A highly-efficient method for stationary response of multi-degree-of-freedom nonlinear stochastic systems

Abstract

Analytical and numerical studies of multi-degree-of-freedom (MDOF) nonlinear stochastic or deterministic dynamic systems have long been a technical challenge. This paper presents a highly-efficient method for determining the stationary probability density functions (PDFs) of MDOF nonlinear systems subjected to both additive and multiplicative Gaussian white noises. The proposed method takes advantages of the sufficient conditions of the reduced Fokker-Planck-Kolmogorov (FPK) equation when constructing the trial solution.
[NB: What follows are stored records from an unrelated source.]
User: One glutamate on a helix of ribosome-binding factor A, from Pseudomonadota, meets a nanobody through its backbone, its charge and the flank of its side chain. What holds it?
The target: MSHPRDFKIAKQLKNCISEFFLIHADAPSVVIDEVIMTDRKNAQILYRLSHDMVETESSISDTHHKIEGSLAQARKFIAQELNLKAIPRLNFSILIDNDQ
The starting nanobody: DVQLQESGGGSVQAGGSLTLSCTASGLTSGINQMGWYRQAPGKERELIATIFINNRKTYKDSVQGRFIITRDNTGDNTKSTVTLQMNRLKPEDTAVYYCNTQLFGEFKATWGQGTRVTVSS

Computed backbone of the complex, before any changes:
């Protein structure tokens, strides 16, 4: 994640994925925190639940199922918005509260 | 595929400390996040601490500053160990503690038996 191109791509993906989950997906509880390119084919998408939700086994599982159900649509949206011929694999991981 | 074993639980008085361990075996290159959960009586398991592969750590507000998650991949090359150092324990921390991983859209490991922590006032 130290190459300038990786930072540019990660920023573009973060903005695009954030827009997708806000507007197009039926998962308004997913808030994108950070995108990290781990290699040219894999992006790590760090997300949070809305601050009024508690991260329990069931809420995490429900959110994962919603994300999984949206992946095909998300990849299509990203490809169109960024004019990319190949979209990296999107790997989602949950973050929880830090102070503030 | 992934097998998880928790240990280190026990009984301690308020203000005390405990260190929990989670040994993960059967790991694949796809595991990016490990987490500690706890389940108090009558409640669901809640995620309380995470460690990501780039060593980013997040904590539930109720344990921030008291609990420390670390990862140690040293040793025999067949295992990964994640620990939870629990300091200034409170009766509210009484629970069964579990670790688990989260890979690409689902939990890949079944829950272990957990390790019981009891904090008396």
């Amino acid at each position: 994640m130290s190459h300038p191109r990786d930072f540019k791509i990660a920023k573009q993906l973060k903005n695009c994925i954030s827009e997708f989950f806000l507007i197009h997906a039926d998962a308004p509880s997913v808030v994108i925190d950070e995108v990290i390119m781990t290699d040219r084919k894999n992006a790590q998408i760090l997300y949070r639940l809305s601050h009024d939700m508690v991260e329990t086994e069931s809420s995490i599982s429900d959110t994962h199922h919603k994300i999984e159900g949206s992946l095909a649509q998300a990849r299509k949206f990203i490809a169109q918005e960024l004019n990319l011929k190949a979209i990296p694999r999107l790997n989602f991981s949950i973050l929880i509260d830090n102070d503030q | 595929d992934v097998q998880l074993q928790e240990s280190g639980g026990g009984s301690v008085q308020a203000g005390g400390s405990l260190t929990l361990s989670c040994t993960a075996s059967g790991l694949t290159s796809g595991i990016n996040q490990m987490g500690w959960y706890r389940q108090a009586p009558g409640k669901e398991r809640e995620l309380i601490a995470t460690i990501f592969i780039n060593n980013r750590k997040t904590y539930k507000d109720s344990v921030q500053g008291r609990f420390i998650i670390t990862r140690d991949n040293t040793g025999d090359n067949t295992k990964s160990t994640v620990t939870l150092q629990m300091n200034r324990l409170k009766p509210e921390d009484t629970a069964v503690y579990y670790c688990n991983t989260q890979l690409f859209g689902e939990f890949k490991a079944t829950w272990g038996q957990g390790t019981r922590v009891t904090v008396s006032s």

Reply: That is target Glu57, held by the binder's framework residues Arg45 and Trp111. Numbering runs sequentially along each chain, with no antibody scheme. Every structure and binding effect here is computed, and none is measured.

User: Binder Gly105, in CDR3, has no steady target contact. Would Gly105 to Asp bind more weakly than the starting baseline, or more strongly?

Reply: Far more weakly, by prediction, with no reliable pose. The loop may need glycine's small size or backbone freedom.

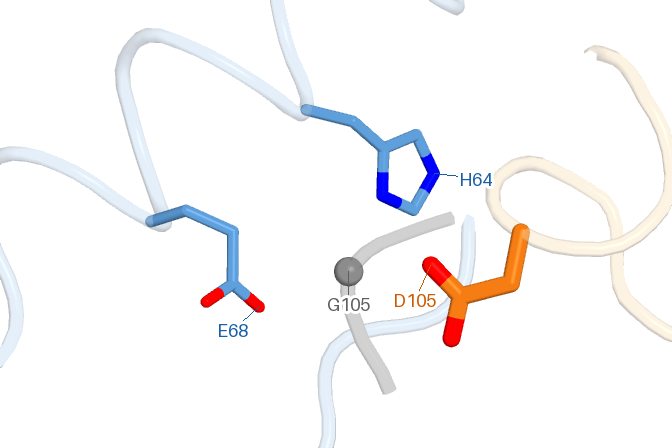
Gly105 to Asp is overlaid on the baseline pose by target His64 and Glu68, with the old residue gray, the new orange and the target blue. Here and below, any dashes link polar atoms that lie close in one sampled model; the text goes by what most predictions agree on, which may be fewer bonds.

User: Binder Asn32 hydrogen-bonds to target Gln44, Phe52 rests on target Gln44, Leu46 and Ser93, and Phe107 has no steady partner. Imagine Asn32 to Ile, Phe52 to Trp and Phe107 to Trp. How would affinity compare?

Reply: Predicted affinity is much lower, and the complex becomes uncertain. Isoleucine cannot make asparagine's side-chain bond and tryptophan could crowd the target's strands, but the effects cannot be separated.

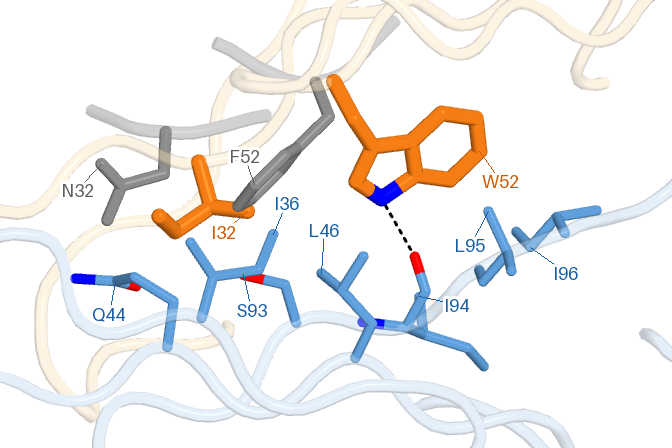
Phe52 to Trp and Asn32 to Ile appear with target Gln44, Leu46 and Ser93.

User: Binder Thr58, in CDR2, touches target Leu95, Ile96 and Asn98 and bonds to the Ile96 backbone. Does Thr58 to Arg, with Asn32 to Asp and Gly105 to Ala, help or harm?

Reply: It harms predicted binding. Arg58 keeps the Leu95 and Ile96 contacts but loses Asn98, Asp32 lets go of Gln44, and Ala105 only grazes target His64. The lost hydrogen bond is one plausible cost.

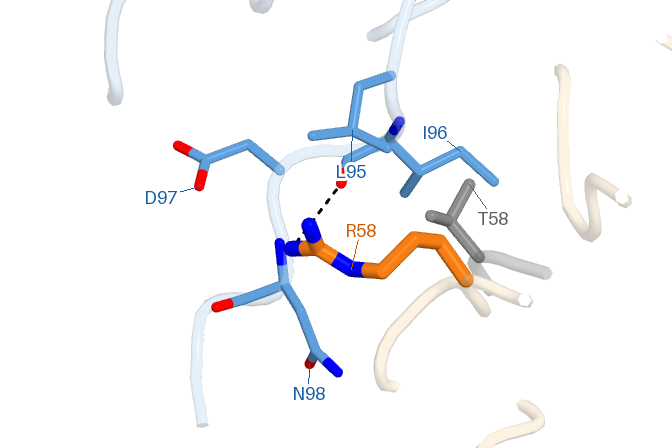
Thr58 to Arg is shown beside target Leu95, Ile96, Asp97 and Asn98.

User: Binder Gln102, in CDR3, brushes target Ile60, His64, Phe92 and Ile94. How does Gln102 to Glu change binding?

The assumed solution consists of the analytically constructed trial solutions satisfying the sufficient conditions and an exponential polynomial of the state variables, and delivers a high accuracy of the solution because the analytically constructed trial solutions capture the main characteristics of the nonlinear system. We also make use of the concept from the data-science and propose a symbolic integration over a hypercube to replace the numerical integrations in higher-dimensional space, which has been regarded as the insurmountable difficulty in the classical method of weighted residuals or stochastic averaging for high-dimensional dynamic systems. Three illustrative examples of MDOF nonlinear systems are analyzed in detail. The accuracy of the numerical results is validated by comparison with the Monte Carlo simulation (MCS) or the available exact solution. Furthermore, we also show the substantial gain in the computational efficiency of the proposed method compared with the MCS.